- **WORK TASK**: Among the entries that follow, the required portion opens with the line containing "The starting binder, a" and closes with the line containing "Predicted starting complex, target". Give that portion again exactly, and nothing else.
⁂
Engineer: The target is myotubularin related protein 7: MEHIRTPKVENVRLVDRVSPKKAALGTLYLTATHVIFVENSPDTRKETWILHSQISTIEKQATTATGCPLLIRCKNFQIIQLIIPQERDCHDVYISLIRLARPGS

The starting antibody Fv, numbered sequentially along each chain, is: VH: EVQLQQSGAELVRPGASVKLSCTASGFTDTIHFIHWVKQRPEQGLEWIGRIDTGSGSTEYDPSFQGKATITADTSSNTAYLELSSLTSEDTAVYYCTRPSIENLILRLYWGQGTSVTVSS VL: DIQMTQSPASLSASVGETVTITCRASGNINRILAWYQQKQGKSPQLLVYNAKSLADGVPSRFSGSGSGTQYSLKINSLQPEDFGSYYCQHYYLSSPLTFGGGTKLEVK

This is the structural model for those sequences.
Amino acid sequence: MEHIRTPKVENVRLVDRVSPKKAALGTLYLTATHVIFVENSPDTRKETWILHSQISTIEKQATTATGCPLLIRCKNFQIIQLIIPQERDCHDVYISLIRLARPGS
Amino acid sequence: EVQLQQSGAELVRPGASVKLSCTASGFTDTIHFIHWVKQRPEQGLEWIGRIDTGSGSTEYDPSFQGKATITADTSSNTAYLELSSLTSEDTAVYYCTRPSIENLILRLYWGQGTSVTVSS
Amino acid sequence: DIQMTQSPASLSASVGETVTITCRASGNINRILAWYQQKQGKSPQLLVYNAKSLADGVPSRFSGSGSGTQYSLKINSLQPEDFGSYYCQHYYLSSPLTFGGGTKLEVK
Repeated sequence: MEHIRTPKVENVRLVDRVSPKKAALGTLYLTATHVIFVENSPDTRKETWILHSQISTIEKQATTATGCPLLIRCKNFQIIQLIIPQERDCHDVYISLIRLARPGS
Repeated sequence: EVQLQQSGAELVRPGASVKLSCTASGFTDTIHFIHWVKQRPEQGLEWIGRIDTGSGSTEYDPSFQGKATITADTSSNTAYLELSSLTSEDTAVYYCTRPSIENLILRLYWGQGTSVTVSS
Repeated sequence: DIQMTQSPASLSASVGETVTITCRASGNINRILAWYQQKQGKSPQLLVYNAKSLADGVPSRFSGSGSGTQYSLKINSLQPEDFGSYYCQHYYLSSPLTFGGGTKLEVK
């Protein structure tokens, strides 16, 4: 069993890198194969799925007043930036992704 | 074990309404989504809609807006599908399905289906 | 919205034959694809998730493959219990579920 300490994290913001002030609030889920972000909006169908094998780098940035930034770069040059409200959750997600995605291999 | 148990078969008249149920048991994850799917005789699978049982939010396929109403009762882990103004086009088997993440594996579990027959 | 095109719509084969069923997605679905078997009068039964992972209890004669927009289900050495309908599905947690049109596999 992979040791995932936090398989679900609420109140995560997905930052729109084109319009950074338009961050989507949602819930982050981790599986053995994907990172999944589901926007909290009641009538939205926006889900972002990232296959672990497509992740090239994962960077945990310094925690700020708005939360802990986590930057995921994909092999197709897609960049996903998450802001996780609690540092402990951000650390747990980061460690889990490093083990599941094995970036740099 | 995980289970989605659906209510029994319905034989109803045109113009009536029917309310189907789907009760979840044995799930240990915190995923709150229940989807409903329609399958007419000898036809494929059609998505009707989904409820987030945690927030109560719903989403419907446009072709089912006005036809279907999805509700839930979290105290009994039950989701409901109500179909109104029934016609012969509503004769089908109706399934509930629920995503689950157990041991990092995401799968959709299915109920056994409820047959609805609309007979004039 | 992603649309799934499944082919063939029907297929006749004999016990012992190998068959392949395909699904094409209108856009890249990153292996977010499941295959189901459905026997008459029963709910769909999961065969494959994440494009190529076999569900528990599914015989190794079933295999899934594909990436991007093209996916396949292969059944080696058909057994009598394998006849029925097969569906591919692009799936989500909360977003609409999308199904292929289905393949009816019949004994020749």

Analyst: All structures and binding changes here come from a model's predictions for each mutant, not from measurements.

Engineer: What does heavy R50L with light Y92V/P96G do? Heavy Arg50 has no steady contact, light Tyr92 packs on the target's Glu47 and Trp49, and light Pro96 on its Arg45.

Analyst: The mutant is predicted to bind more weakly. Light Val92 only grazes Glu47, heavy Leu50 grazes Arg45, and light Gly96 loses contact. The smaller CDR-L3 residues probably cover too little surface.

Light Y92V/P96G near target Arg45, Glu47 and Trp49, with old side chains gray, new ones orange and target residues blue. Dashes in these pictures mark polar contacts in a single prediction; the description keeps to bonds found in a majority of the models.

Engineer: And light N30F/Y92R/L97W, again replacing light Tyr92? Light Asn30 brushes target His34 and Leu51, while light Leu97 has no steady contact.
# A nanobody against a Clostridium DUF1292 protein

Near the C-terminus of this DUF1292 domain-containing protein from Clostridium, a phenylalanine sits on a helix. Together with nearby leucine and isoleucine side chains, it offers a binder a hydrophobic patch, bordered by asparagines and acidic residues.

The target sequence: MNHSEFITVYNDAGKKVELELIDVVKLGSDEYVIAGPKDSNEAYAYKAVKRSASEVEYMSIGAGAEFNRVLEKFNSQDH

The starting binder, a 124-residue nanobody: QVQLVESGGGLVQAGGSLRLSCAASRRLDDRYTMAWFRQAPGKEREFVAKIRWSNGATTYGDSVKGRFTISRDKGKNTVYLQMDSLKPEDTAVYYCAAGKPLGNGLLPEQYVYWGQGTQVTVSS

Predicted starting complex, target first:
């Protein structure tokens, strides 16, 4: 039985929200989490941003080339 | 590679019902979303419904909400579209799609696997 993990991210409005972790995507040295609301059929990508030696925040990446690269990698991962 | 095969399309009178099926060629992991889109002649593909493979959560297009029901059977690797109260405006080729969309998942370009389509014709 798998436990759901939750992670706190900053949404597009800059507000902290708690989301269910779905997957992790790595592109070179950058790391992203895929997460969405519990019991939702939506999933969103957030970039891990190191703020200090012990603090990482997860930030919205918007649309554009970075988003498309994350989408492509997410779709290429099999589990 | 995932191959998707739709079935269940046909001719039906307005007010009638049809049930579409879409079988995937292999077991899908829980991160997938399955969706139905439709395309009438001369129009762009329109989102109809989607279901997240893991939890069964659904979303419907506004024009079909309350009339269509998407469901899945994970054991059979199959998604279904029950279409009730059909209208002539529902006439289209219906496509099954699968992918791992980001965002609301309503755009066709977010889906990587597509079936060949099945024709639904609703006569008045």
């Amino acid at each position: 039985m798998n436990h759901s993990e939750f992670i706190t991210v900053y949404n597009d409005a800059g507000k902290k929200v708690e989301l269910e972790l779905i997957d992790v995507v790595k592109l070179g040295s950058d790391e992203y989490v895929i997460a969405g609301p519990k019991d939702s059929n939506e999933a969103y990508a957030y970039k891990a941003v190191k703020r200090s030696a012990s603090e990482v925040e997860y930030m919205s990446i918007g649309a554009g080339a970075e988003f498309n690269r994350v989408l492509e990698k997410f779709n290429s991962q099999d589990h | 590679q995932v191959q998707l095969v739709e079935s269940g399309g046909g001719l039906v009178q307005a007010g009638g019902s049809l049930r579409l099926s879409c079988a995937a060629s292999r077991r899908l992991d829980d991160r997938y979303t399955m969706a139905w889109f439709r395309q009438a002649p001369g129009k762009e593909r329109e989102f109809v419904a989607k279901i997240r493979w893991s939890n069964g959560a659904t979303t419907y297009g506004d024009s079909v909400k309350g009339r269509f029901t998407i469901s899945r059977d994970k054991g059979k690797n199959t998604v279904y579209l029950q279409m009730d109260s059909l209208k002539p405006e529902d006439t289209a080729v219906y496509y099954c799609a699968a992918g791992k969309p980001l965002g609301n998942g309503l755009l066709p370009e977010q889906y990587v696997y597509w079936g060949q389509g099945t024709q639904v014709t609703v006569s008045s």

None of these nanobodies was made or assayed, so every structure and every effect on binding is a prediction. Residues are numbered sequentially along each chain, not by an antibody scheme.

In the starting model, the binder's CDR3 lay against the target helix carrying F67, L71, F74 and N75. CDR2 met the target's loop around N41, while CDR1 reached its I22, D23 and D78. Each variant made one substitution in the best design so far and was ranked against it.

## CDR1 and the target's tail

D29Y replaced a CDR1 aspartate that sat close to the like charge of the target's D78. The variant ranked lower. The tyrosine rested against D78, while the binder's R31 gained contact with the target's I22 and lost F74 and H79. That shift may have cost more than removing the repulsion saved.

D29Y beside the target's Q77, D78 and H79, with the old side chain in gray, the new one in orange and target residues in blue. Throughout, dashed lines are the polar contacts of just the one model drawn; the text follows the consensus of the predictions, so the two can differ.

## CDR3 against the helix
⁂
- **RESPONSE BOX**:
The starting binder, a 124-residue nanobody: QVQLVESGGGLVQAGGSLRLSCAASRRLDDRYTMAWFRQAPGKEREFVAKIRWSNGATTYGDSVKGRFTISRDKGKNTVYLQMDSLKPEDTAVYYCAAGKPLGNGLLPEQYVYWGQGTQVTVSS

Predicted starting complex, target first:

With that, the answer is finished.